TASK OBJECTIVE
Each line below that holds the string "DVQLVESGGGLVQPGGSLRLSCAYSGSISGDYSFDWYRQAPGKERELVAGIMVLRDISADSTNYADSVKGRFTISRDSAKNTVYLQMNSLKPEDTAVYYCNALIDVDDEVYSYWGQGTQVTVSS" counts once; report the total and nothing else.

___ MATERIAL PROVIDED

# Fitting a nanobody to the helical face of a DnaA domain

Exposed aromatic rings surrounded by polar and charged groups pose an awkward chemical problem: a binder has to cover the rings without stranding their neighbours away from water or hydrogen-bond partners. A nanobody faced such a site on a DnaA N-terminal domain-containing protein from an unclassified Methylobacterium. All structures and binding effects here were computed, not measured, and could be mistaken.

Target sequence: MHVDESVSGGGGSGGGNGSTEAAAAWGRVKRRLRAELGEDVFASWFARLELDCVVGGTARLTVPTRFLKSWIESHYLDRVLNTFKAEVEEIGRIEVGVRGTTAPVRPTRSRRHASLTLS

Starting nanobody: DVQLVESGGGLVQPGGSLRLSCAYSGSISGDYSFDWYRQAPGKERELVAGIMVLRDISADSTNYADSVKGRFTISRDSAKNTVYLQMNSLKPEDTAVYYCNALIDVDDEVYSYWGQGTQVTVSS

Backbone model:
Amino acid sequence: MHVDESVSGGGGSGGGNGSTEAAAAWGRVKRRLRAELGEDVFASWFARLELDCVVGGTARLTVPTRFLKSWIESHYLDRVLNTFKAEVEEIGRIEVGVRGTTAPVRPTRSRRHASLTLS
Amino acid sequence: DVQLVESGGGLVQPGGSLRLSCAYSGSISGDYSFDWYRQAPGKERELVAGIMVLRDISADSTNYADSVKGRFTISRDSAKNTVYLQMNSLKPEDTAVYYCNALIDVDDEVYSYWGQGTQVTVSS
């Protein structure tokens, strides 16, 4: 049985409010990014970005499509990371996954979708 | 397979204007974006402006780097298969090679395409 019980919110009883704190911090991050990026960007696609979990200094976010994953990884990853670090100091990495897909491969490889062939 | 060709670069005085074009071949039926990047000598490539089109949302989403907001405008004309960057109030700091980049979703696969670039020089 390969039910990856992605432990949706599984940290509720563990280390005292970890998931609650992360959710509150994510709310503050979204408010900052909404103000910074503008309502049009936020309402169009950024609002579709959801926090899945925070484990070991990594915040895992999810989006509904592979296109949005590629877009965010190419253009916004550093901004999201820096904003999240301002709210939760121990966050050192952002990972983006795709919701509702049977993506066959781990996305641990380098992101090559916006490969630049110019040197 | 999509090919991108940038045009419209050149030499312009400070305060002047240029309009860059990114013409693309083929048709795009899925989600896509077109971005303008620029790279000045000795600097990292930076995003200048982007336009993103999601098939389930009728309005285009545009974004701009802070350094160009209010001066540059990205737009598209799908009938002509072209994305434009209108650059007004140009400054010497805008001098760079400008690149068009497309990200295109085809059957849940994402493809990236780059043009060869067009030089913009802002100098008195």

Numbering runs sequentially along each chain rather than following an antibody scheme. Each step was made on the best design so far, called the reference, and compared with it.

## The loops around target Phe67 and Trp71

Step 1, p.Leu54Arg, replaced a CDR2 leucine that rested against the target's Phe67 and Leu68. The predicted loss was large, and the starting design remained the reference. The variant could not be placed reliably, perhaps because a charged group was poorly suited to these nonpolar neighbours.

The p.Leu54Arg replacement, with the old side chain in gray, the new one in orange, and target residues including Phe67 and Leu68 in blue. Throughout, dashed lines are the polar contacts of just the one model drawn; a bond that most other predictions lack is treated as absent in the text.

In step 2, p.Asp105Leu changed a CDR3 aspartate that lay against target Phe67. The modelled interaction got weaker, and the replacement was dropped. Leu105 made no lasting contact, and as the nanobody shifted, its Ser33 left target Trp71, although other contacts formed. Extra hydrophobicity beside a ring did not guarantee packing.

______

TASK OUTPUT
2